Here’s a really good one: Don’t let your marriage suffocate you. Too many newlyweds wrap themselves together in a cocoon and shun many of their former friends and interests. They pour all their attention, excitement and desires into a little cup with only two straws. Don’t do that. Keep your friends close; make them an integral part of your life together. Your relationship will be made better by having a broad range of interests and hobbies, whether you pursue them as a team or alone. Fidelity, respect, and love: these are the hallmarks of marriage. Isolation, stagnation, and paranoia are not.

Here’s another hot one: Don’t assume you know what the other one is thinking. You have to talk, talk, and talk some more in a good marriage. If you don’t talk, you’ll build up mental images that don’t correspond to reality. You’ll assume too much, and you’ll be dead wrong. Talk about money and family. Talk about work and play. Talk about disappointments and successes. Talk about everything, and make sure you listen. Listen, listen, and listen some more. Talk and listen. Listen and talk. Get the picture? You will if you talk and listen.

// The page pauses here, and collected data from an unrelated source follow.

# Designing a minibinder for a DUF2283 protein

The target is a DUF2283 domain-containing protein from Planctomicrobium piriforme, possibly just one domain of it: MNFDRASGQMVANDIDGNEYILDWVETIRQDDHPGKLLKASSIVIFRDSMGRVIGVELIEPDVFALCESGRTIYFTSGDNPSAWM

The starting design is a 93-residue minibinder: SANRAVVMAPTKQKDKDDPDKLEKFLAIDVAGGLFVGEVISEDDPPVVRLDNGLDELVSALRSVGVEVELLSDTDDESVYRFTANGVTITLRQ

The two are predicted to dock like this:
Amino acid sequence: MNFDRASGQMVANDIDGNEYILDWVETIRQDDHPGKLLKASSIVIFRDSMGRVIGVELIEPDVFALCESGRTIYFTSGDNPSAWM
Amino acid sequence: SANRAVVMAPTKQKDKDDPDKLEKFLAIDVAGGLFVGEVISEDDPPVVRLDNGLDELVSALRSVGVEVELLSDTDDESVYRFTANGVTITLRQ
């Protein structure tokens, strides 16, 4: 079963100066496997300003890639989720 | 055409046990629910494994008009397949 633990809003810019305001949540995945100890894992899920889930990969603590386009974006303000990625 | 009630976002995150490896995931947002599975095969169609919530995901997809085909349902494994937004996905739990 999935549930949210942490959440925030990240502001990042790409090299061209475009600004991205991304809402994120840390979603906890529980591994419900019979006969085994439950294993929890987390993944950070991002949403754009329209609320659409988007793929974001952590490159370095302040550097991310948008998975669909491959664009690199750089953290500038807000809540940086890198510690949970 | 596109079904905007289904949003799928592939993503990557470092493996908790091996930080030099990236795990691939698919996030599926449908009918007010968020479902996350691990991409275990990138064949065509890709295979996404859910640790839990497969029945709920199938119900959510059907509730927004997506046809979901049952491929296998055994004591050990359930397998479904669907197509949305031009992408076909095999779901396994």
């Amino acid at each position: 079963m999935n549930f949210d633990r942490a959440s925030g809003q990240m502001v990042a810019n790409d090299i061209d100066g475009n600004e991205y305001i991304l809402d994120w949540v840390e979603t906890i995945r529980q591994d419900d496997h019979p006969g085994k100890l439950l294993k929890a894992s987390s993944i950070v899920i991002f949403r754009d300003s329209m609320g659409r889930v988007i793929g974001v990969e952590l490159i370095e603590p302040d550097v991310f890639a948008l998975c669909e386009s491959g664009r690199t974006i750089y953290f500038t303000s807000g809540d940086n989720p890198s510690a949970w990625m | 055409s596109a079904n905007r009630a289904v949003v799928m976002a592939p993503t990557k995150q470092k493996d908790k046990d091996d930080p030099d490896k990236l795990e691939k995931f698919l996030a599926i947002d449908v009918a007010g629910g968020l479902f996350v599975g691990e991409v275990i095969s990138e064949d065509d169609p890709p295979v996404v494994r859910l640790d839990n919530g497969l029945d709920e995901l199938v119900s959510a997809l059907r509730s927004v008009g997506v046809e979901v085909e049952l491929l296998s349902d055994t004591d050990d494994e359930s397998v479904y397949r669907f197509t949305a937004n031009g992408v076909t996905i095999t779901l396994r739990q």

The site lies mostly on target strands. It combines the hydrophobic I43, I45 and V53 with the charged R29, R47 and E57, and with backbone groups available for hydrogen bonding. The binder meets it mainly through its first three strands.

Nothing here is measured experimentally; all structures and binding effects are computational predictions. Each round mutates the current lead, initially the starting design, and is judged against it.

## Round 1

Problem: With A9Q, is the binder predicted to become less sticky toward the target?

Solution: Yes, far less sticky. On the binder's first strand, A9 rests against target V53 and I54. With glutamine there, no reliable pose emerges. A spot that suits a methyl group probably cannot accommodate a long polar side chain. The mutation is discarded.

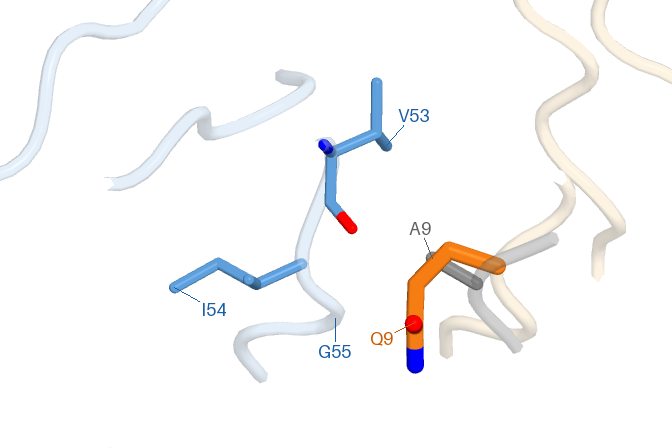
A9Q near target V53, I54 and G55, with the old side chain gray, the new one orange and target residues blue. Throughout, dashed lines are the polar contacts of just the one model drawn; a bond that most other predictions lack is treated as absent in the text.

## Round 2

Finally, here’s the most critical piece of advice I can offer you. Always laugh at yourselves. If you’re like me, you’re going to break antique glassware, get oil all over the carpet, or do something stupid involving the washing machine, pens and expensive new shirts. Don’t expect perfection. If you — as a couple –—can have a giggle or two at yourselves, you’ll be able to overcome anything. Oh, and always laugh at my columns, OK? Blessings on your wedding day, Christopher and Michelle McCoy!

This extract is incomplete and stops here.